The respondent failed to check the source of funds of any deposits allegedly paid by purchasers and to check any incentives allegedly granted to any of the purchasers and allowed a system to be operated where no checks were carried out in respect of any deposits allegedly paid by her clients in the said transactions.

The complainers pointed out that the total funds received by purchasers and others amounted to £250,000 if you added up the sums in all the cases where the price paid was less than the loan, in what was alleged that this was a blatant rip off of the lenders.

There was no suggestion that the paralegal was conniving in what was going on and accordingly the respondent had to take responsibility as her “complete failure” to check on any of the alleged deposits allowed this to occur.

At the time the respondent was the partner in charge of the remortgaging and conveyancing department and had a number of assistants and paralegals working for her.

However, the respondent said that 2007 was “boom time” and the firm was very busy so it was not unusual for the respondent to receive 12 new sets of instructions a day, often in connection with new build properties.

She would do the title examination but after that the transactions were formulaic in nature so she considered appropriate for a paralegal to do the work.

The respondent accepted that she should have carried out “more rigorous supervision” and she accepted culpability, but asked the tribunal to judge this against the background that at the time she was not aware of any fraudulent scheme.

It was also pointed out that the respondent “unblemished” record for 25 years and had left the profession in 2010 to start a new career in education.

She applied to have herself removed from the solicitors’ roll in 2014 as she had no intention of returning to a legal career.

But the SSDT had “no hesitation” in making a finding of professional misconduct”.

In a written decision Malcolm McPherson, vice chairman of the tribunal, said: “In this case there were 14 transactions where the respondent failed to disclose material information to the lenders which information would have clearly affected the lenders’ decision to lend.
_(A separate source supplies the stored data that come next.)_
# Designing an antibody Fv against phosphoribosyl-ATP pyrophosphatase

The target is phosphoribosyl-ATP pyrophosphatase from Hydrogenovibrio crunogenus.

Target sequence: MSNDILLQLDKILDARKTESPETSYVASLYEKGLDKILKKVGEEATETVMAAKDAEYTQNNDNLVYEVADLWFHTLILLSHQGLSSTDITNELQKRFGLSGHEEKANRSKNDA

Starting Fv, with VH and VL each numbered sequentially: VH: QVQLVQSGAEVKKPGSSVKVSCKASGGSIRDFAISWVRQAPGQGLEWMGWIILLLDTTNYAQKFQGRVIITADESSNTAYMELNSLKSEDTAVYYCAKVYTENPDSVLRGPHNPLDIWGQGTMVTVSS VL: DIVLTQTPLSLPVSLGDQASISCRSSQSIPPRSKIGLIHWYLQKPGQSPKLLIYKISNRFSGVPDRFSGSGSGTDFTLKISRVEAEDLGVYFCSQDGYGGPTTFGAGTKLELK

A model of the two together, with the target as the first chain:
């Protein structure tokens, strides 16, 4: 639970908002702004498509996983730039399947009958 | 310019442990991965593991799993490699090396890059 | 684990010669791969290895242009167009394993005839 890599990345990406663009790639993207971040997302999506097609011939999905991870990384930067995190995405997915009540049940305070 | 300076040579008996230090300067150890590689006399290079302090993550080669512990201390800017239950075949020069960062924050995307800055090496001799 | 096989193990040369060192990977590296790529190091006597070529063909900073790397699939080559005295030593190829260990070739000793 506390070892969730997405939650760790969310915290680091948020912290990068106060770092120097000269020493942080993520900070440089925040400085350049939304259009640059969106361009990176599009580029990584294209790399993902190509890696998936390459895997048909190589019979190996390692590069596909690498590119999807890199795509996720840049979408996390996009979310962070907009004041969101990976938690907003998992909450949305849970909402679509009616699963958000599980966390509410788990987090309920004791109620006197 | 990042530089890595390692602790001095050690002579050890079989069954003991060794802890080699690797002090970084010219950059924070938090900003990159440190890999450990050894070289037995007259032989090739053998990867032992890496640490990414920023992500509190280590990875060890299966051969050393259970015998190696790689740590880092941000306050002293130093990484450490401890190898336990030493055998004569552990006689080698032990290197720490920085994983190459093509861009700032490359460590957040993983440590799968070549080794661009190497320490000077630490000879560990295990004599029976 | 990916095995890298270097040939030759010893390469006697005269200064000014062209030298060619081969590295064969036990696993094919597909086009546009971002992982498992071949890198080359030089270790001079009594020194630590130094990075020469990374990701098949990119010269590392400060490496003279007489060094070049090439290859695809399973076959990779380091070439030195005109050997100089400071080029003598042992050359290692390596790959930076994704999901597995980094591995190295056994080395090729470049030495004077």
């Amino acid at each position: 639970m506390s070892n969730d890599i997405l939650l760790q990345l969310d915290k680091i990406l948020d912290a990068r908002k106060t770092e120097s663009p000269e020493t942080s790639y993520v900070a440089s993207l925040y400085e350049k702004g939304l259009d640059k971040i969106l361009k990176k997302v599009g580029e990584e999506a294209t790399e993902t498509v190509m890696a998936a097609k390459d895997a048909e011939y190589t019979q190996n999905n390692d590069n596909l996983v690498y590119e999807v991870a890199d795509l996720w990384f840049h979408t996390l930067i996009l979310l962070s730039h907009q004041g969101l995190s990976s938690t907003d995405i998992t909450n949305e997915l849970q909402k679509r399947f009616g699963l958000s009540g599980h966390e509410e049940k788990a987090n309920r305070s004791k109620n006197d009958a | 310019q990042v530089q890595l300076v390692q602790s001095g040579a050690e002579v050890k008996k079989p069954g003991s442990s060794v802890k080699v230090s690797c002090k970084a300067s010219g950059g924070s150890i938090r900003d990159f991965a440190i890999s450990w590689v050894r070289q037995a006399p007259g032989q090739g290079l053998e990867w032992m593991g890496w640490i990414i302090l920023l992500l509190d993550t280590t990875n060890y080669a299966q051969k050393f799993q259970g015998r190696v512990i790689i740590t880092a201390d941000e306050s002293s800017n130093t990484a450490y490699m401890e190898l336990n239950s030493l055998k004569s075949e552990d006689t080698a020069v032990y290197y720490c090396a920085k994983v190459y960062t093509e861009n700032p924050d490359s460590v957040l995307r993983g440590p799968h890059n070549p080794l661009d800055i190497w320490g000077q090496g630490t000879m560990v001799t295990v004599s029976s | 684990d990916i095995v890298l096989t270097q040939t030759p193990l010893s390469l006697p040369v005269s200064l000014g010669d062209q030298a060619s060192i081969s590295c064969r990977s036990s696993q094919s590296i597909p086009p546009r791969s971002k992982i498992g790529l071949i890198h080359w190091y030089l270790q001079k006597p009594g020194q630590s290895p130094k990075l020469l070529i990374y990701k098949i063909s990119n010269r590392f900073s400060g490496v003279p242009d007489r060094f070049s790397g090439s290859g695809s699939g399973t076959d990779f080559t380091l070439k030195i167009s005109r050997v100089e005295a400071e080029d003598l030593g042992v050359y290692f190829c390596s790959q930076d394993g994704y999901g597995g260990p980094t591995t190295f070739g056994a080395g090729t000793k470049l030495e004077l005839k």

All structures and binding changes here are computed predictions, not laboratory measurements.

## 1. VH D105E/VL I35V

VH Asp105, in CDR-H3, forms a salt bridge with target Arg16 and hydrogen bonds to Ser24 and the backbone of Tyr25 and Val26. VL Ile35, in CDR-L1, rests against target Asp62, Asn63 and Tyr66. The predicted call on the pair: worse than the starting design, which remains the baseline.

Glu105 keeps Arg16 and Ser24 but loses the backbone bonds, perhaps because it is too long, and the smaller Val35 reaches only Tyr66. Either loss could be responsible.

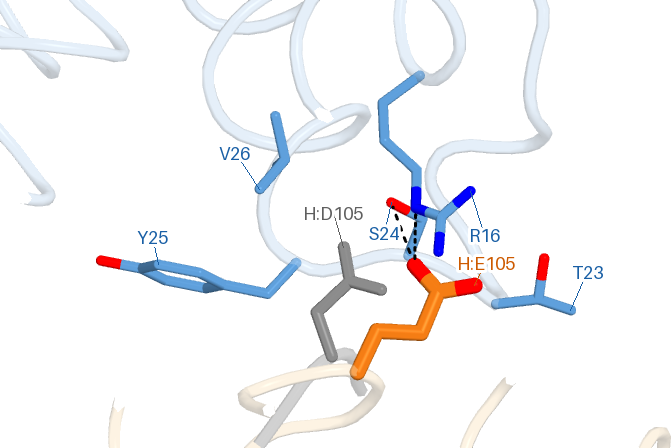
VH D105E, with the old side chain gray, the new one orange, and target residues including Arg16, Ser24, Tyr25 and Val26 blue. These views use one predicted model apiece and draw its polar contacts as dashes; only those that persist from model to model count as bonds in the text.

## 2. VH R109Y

The failure to disclose this information resulted in the lenders providing funds in excess of the price actually paid by the purchasers for the properties.

“The tribunal has made it clear on numerous occasions that a solicitor when acting for a purchaser and a lender has a professional duty to act with utmost propriety towards the purchaser and the lender clients.

“The respondent was the partner responsible for these transactions and had a duty to exercise proper supervision over the paralegal who was working for her. If solicitors fail to protect the interests of lender clients it is very damaging to the reputation of the legal profession.”

The tribunal considered that the respondent’s conduct was at the “middle of the scale” of misconduct and that it was necessary to impose a fine in addition to a censure to show how seriously it takes such matters.

Mr McPherson added: “The tribunal considered that the respondent’s conduct is likely to damage the reputation of the legal profession.

“The tribunal however took into account the fact that there had been early plea of guilty that the respondent had shown remorse and insight, had a previously unblemished record, had produced supportive references and had removed herself from the profession and indeed taken her name off the roll of solicitors.

“The tribunal also noted that the respondent had no intention of returning to the profession. Given the respondent’s income the tribunal considered that a censure plus a fine of £2,500 was an appropriate penalty.”